The NSEL merger with FTIL proposed by the Ministry of Corporate Affairs last week, if followed by a management takeover, would dramatically expedite the recovery process, said government sources. In the last year or so, NSEL has been able to honour payments of only Rs 362.43 crore as against dues of Rs 5,689.95 crore involving around 13,000 investors.
According to sources, the proposed management takeover can be seen as Part II of the government’s plan to clear the mess NSEL landed itself in in August 2013. Part I of the plan was given effect through the Corporate Affairs Ministry’s draft order on October 21, 2014 that proposed merging NSEL with FTIL in public interest. “Ideally, FTIL should have been superseded first. NSEL merger with FTIL should have been the second step,” said a government source.
While FTIL’s minority investors argue about limited liability of the company in challenging the government’s merger order — which effectively requires FTIL to take on NSEL’s liabilities — sources in the government said this was a case of lifting the corporate veil. “Last August itself, FTIL paid up about Rs 177 crore towards meeting NSEL’s payment obligation. NSEL is held almost entirely (99.9 per cent) by FTIL. FTIL has all along been in the know of NSEL activities,” the source said.
In September 2013, a committee under then Finance Secretary Arvind Mayaram submitted a report to the government recommending a management takeover of all three exchanges floated by FTIL — MCX, MCX-SX and NSEL. No action was, however, taken on this report.
Later, in an order dated December 17, 2013, FMC declared FTIL and Jignesh Shah among others as “not fit and proper” to be shareholder/ director in the management or board of any exchange. It also pointed out that NSEL cannot be said to be independent since 99.9998 per cent of its shares were held with FTIL and two FTIL board members were on NSEL board too, one of them being Jignesh Shah, who was vice-chairman.

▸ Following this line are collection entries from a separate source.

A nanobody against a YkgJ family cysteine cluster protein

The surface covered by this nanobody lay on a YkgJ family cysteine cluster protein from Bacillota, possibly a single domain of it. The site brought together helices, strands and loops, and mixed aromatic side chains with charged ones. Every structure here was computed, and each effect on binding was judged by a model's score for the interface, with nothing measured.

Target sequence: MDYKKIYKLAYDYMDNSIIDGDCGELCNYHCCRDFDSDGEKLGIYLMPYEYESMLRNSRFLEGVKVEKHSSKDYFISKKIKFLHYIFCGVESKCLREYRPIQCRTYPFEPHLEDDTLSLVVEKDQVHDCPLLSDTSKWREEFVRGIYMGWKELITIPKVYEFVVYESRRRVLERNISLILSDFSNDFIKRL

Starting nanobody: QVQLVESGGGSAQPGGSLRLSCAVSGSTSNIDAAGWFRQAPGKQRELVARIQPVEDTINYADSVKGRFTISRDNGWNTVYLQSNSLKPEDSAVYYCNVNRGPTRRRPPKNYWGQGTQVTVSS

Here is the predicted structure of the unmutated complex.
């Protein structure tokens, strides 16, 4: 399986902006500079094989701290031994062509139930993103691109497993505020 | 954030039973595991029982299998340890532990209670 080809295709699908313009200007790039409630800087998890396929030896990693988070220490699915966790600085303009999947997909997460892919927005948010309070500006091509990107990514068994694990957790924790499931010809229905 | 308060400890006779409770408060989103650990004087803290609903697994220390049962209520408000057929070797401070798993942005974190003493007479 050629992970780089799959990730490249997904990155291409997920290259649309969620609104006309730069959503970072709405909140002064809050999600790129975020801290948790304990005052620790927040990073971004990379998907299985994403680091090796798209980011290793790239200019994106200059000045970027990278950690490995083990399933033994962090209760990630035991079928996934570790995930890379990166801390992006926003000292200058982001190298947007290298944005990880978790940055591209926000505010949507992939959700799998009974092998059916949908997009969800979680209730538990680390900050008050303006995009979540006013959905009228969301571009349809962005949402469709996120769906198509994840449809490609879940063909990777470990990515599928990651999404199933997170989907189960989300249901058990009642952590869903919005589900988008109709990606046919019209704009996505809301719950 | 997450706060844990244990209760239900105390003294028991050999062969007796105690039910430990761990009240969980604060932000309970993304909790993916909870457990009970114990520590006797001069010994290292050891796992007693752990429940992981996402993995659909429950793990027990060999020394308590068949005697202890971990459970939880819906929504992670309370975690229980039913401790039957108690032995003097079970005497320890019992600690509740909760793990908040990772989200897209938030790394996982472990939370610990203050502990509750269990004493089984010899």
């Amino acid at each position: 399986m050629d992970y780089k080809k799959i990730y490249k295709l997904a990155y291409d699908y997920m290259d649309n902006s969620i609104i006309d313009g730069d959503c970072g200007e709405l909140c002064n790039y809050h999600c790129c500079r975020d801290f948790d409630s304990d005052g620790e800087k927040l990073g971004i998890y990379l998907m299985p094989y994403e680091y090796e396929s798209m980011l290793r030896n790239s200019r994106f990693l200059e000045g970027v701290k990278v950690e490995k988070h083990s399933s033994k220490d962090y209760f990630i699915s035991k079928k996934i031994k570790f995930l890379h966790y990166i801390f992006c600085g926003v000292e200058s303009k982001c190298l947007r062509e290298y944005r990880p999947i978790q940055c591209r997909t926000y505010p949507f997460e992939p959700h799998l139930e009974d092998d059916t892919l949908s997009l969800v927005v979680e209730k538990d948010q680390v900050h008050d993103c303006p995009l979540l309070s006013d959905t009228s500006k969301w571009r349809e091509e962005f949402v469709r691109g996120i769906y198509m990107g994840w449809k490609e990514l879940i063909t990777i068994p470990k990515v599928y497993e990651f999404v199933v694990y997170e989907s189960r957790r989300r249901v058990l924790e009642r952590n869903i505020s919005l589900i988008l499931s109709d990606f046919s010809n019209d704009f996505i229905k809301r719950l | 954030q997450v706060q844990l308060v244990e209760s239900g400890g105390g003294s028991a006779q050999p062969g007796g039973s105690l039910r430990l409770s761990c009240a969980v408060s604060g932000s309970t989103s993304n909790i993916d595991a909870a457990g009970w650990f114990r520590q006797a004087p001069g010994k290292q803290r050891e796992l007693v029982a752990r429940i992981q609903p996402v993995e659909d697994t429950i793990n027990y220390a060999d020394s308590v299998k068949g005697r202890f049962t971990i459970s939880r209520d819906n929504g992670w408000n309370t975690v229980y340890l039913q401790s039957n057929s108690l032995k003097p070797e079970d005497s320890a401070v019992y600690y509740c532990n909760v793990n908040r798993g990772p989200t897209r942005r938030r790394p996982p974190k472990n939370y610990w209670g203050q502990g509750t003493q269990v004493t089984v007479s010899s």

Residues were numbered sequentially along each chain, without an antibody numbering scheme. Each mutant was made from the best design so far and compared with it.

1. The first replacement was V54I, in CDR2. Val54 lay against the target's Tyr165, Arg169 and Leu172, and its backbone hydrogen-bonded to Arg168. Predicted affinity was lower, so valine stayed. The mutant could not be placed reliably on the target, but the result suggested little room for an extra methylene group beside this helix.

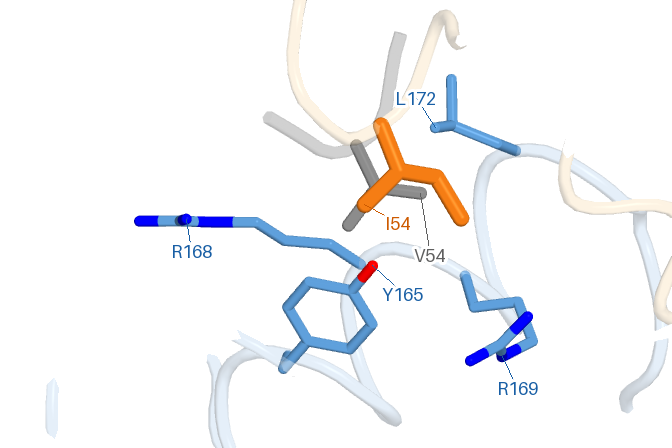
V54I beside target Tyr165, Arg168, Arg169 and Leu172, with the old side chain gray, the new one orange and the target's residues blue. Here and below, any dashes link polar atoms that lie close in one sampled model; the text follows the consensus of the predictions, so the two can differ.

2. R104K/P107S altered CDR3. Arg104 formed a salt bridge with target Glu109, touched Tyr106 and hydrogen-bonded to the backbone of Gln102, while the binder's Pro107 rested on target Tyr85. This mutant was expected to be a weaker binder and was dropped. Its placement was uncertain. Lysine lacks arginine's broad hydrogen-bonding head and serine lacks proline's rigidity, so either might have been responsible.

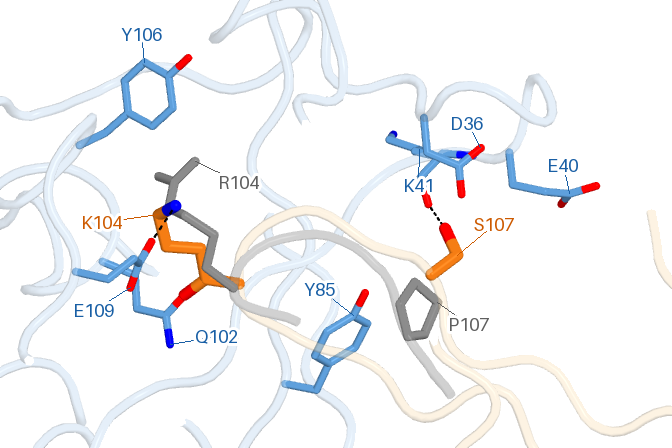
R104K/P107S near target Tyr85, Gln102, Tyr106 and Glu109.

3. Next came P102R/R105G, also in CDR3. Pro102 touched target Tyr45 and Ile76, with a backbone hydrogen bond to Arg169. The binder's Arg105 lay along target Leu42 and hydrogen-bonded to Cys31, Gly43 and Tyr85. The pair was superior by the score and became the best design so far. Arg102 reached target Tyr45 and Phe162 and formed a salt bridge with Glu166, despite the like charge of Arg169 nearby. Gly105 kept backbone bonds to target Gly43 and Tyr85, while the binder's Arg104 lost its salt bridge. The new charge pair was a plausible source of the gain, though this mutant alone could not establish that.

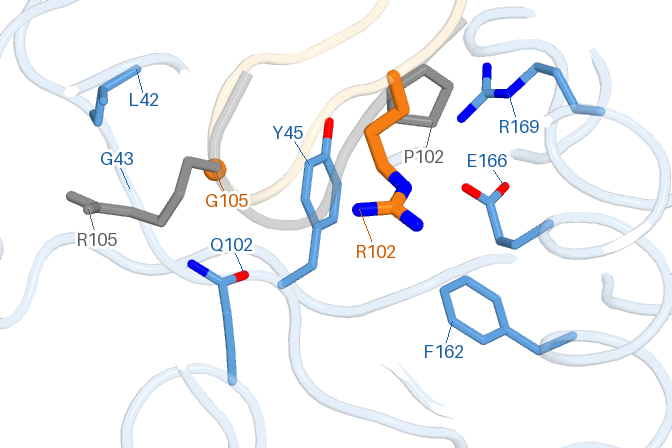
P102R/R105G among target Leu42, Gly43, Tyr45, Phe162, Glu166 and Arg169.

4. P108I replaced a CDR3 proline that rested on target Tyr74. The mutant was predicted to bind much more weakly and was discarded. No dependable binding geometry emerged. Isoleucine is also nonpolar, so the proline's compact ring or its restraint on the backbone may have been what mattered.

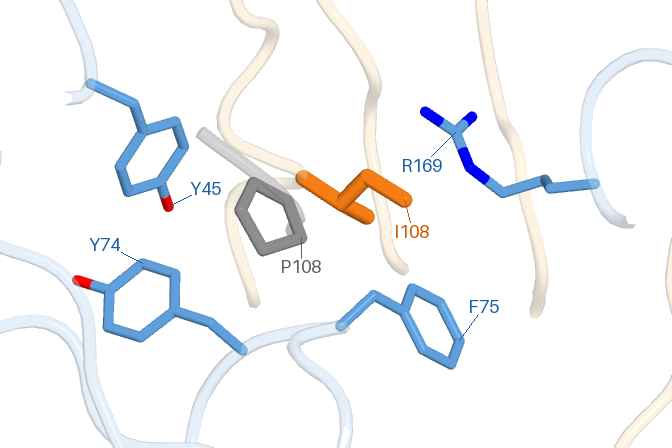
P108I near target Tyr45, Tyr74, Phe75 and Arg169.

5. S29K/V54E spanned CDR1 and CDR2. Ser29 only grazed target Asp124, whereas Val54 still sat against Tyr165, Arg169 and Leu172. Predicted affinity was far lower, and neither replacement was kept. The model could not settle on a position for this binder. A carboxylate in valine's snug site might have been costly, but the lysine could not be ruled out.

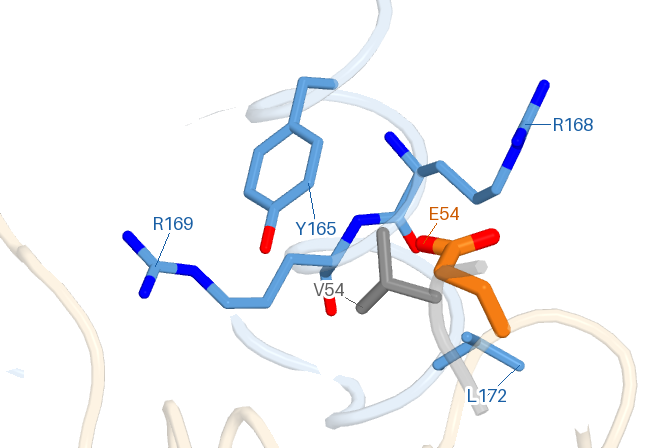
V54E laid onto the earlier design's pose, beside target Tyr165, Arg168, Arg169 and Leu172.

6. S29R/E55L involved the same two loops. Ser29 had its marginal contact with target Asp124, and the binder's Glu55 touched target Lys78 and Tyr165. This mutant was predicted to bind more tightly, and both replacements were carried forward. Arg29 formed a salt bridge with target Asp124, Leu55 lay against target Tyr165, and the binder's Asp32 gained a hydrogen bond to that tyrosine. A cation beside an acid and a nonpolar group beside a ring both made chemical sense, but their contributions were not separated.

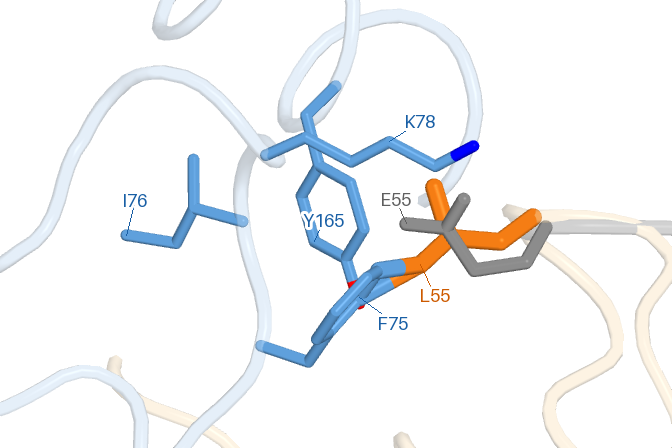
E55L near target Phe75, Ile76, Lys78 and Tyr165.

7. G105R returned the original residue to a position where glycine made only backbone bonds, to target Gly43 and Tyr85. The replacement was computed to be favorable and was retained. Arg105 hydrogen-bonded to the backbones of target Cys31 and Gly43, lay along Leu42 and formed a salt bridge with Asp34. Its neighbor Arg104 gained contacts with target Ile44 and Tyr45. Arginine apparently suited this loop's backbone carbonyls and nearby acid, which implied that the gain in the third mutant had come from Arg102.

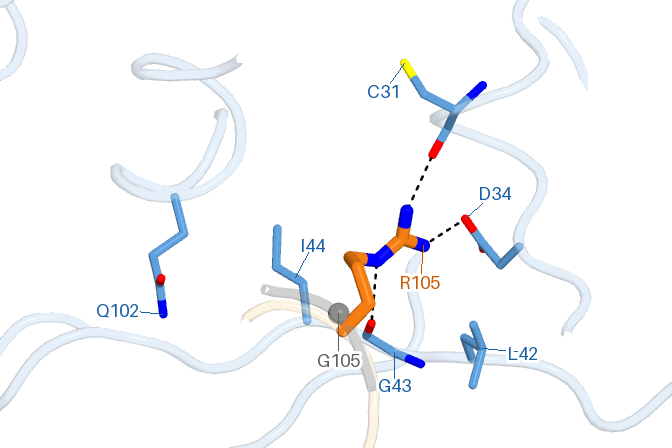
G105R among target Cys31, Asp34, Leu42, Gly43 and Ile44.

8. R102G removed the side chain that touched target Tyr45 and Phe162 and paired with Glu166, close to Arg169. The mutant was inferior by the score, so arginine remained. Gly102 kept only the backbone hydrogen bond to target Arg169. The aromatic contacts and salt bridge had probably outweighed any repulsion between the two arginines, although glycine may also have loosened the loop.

In India, superseding managements of private sector limited companies has been rare. In January 2009, the government superseded the board of B Ramalinga Raju-promoted Satyam Computer Services Ltd, after Raju admitted to inflated cash and bank balances of Rs 5,040 crore in the company’s financial statements. The management was then handed over to eminent corporate sector professionals including HDFC’s Deepak Parekh, CII’s Tarun Das and Nasscom’s Kiran Karnik. Within four months, the government-appointed board brought in a new promoter, Tech Mahindra.